Wednesday, 13 August 2025


Motions

Health system


Georgie CROZIER, Ryan BATCHELOR, Lee TARLAMIS

Motions

Health system

Georgie CROZIER (Southern Metropolitan) (15:47): I am pleased to be able to rise and speak to motion 1023 in my name. It is an issue that I have raised on many occasions around elective surgery waiting lists and the latest Victorian Agency for Health Information (VAHI) data, which also includes ambulance response times, dental waitlists and specialist waitlists, and this is essentially what this motion goes to. I move:

That this house notes that:

(1) too many Victorians continue to suffer because of the Allan Labor government’s failure to deliver basic health services, as the latest Victorian Agency for Health Information quarterly data released on 7 August 2025 reveals:

(a) there are 58,627 Victorians on the waiting list for vital surgery;

(b) ambulance response times remain well below the government’s own target, with the benchmark of 15 minutes to respond to urgent code 1 cases only met 65.3 per cent of the time;

(c) at Box Hill Hospital, only 47 per cent of patients are being transferred to the emergency department within the recommended timeframe;

(d) wait times for specialist appointments have increased in the last quarter;

(e) wait times for dental appointments have increased in the last quarter; and

(2) in 2022, Labor promised to deliver 240,000 surgeries a year and when they failed to meet this number, they simply revised it downwards.

I read that in because there are issues around the numbers of Victorians waiting on the waitlist to get their surgery.
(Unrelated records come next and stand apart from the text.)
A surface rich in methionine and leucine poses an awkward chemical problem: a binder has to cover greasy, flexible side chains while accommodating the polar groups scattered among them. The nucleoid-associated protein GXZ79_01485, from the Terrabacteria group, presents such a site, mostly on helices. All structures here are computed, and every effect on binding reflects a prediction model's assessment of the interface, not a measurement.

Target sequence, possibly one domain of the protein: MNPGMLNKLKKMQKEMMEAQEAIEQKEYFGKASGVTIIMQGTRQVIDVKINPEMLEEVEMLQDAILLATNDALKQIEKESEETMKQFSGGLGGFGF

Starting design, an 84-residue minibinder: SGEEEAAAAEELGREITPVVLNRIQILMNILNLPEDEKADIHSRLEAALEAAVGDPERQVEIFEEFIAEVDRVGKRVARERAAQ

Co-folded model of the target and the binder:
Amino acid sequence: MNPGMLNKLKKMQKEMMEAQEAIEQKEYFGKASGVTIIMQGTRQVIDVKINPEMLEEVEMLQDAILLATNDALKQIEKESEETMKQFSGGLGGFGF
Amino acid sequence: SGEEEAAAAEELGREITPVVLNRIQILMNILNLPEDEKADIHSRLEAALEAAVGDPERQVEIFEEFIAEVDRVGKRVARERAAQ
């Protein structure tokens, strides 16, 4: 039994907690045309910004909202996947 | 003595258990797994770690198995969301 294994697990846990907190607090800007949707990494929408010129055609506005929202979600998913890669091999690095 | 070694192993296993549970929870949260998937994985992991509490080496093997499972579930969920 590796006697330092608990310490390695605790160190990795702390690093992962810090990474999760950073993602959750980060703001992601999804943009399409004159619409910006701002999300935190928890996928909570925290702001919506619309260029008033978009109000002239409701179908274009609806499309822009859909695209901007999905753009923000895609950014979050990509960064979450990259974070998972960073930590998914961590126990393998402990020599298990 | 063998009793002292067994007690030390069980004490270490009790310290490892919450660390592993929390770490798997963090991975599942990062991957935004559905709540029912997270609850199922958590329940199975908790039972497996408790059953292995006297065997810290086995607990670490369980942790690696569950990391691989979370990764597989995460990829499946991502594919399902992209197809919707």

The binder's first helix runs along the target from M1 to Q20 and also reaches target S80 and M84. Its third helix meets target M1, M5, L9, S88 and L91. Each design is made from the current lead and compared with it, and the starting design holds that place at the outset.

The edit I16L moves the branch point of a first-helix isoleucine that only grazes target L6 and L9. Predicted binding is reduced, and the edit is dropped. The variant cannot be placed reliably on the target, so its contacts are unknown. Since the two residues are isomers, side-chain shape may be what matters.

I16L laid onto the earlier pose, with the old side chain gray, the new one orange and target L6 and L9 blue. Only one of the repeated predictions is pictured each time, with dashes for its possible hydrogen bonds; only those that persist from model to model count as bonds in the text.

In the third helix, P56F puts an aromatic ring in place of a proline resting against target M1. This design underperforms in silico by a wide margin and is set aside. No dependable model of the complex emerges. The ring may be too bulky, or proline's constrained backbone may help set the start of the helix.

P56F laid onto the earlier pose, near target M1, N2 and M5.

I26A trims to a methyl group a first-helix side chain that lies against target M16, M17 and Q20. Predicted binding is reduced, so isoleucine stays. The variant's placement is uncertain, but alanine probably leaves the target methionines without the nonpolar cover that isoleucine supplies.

It might be semiurgent surgery or it might be other surgery that they have been waiting for years, and in today’s Auditor-General’s report that is exactly what we have found. The Auditor’s report Planned Surgery in Victoria, August 2025, shows a whole range of failures by the government. What they were doing is they were looking at two lines of inquiry: did the Department of Health deliver all elements of the COVID catch-up plan, and were the plan’s outcomes achieved? In this report, if you read it, page after page it really says that the government did not meet their own targets, they did not meet their own plans – there were problems the whole way through. One of the things that I was particularly concerned about is that:

The department told us that as at May 2025 there were 583 March 2022 long waiter cohort patients waiting for surgery.

So you have got this list. But it also talks about those hospitals that are not included in this because they are not in the elective surgery information system. I want to draw attention to something that I have raised on many occasions. In this Victorian Auditor-General’s Office (VAGO) report it talks about the number of health services that do provide ESIS data but also the dozens of hospitals that do not – that are still not included. I have raised this for years in the Public Accounts and Estimates Committee (PAEC). In 2022–23 I asked about this very issue, and the response was, ‘It’s coming on in time.’ In fact it was a question asked by Mr Danny O’Brien, and the then department secretary’s response was:

Part of the planned surgery recovery reform program is to progressively make those non-ESIS lists visible, and so we will add them to ESIS.

That was from the inquiry into the 2021–22 and 2022–23 financial and performance outcomes from 24 November. In the PAEC of 2024–25 I asked again about this, and the then department secretary said, ‘I think we discussed this last year,’ which was true, and again it was said, ‘It will be transparent and visible.’ Yet again this year in PAEC, Ms Benham asked about this very issue, because Mildura is not included in the waitlist for surgeries. She asked the minister – but made the point that we have asked this time and time again – when this would happen:

Well, we are expected to commence public reporting in the 2025–26 financial year or earlier if possible.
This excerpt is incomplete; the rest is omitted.